Una piccola barca di legno con dentro un bambino addormentato si muove in balia della corrente placida sul fiume che taglia in due una foresta fitta di piante secolari: sullo sfondo, esaltata e resa minacciosa dalle tonalità gelide della fotografia, la luna piena, che irradia il suo chiarore sulla foschia che si insinua densa tra le cime degli alberi prima di sciogliersi sul pelo dell'acqua; e in sottofondo, a suggerire la presenza impellente di qualcosa di arcaico e oscuro, un tappeto musicale d'ambiente compassato, robusto e dal respiro spettrale.
Questa immagine pittorica potrebbe già bastare a spiegare i pregi e i difetti di Valley of Shadows, film d'esordio del giovane regista norvegese Jonas Matzow Gulbrandsen, che associa il proprio evidente talento espressivo alle suggestioni visive create dalle immagini catturate dal fratello Marius (direttore della fotografia) e a quelle sonore composte dal veterano Zbigniew Preisner (una vita al fianco di Kieslowski), qui per la prima volta in carriera alle prese con algide spruzzate di elettronica. Perché questo armamentario sensoriale di notevole potenza è messo in piedi per conferire forza ad un racconto che, purtroppo, ne è carente strutturalmente.

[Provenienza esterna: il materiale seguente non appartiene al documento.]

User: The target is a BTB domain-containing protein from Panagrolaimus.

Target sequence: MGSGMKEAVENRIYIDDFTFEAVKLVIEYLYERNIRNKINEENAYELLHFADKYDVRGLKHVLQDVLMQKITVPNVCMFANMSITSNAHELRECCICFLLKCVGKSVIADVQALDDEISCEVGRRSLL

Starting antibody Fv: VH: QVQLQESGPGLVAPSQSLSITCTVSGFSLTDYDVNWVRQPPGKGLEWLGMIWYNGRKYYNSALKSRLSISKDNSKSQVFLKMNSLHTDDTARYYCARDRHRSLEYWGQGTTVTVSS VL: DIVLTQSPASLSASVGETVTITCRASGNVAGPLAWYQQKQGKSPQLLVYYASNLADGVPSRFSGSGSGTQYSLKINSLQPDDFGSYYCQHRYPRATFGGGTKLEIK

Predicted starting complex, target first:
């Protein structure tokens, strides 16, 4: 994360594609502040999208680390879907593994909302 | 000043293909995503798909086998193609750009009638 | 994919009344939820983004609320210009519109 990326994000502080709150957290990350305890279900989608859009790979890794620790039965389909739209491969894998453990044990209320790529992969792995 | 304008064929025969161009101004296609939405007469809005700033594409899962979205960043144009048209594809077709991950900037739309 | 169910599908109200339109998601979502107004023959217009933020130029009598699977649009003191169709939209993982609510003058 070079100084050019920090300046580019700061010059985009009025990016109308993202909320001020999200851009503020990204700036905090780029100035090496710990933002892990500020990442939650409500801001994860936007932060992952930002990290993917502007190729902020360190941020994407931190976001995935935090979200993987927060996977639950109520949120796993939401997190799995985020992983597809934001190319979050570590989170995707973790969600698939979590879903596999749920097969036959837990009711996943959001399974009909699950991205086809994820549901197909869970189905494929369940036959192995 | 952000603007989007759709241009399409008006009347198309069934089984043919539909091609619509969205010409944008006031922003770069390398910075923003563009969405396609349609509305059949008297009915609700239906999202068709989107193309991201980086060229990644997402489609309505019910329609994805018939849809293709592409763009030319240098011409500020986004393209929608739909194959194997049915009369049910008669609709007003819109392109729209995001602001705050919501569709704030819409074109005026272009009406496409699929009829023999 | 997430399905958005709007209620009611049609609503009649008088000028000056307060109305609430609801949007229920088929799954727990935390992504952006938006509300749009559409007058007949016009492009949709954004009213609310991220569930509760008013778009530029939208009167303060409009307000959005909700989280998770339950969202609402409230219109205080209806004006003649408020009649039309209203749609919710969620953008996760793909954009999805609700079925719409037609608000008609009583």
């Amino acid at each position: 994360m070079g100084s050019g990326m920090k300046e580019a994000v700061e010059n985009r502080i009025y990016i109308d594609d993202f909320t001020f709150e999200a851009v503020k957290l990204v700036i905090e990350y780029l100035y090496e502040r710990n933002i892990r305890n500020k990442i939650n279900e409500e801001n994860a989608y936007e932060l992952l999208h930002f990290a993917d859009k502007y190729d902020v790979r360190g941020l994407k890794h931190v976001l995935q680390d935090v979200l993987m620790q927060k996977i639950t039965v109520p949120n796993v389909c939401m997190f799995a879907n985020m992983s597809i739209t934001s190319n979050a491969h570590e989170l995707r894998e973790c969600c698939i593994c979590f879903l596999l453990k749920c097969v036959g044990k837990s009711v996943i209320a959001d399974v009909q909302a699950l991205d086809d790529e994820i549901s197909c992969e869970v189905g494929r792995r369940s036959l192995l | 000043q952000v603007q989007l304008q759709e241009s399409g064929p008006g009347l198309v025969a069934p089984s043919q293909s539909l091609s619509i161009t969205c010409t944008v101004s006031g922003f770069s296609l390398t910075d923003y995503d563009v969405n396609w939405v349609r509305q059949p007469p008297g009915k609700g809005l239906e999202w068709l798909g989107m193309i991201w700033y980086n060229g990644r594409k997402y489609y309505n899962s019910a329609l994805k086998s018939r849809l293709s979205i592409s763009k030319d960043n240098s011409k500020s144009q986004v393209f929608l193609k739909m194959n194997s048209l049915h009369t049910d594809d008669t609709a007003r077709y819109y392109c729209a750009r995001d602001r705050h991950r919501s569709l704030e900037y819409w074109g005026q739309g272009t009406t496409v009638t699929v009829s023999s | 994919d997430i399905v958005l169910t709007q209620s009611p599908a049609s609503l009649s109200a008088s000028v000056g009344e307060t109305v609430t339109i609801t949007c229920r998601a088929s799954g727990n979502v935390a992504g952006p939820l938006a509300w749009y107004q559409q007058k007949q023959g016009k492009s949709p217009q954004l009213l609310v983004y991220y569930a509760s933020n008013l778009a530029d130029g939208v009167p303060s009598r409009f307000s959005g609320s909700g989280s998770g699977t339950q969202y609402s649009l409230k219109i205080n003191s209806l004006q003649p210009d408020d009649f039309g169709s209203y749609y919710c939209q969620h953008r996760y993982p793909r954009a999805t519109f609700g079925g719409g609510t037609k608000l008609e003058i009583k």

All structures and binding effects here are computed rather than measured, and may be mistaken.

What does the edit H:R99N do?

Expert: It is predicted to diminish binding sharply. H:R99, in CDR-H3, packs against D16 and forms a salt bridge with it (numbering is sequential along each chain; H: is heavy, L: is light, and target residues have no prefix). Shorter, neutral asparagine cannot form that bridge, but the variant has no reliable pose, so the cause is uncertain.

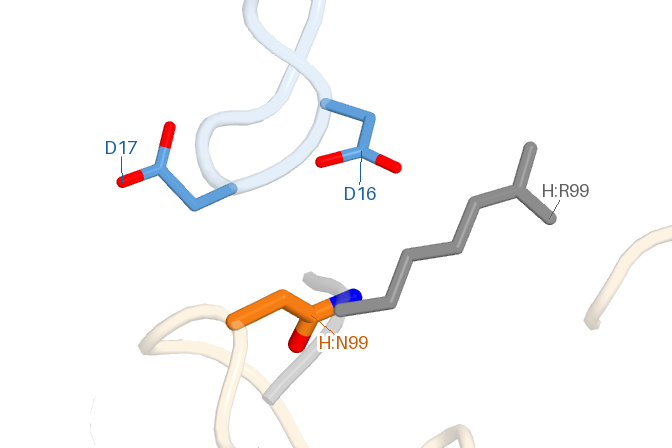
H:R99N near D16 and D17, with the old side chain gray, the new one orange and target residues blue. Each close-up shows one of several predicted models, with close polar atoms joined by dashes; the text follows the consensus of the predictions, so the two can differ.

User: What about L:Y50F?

La storia è quella del giovane Aslak e della sua paura del "mostro", suggerita da un amico che - complici le favole gotiche della cui lettura entrambi si nutrono - insinua il dubbio dell'esistenza di un licantropo in azione quando, in una notte di plenilunio, si imbattono in una manciata di pecore orrendamente massacrate: qualcosa di brutto accaduto al fratello maggiore tossicodipendente e da lui non metabolizzato, assieme la sparizione del proprio border collie, apparentemente inghiottito dalla foresta, lo convincono ad addentrarvisi a sua volta alla ricerca della ragione del proprio terrore.
Questa ricerca, sospesa tra realtà e immaginazione e condotta mantenendo una costante condizione di ambiguità, è il cuore pulsante del film, ma non basta, da sola, a tenerlo in piedi per novanta minuti. La conclusione, che oltretutto giunge bruscamente, porta con sé il rimpianto di quanto una discreta sforbiciata avrebbe potuto giovare al risultato finale.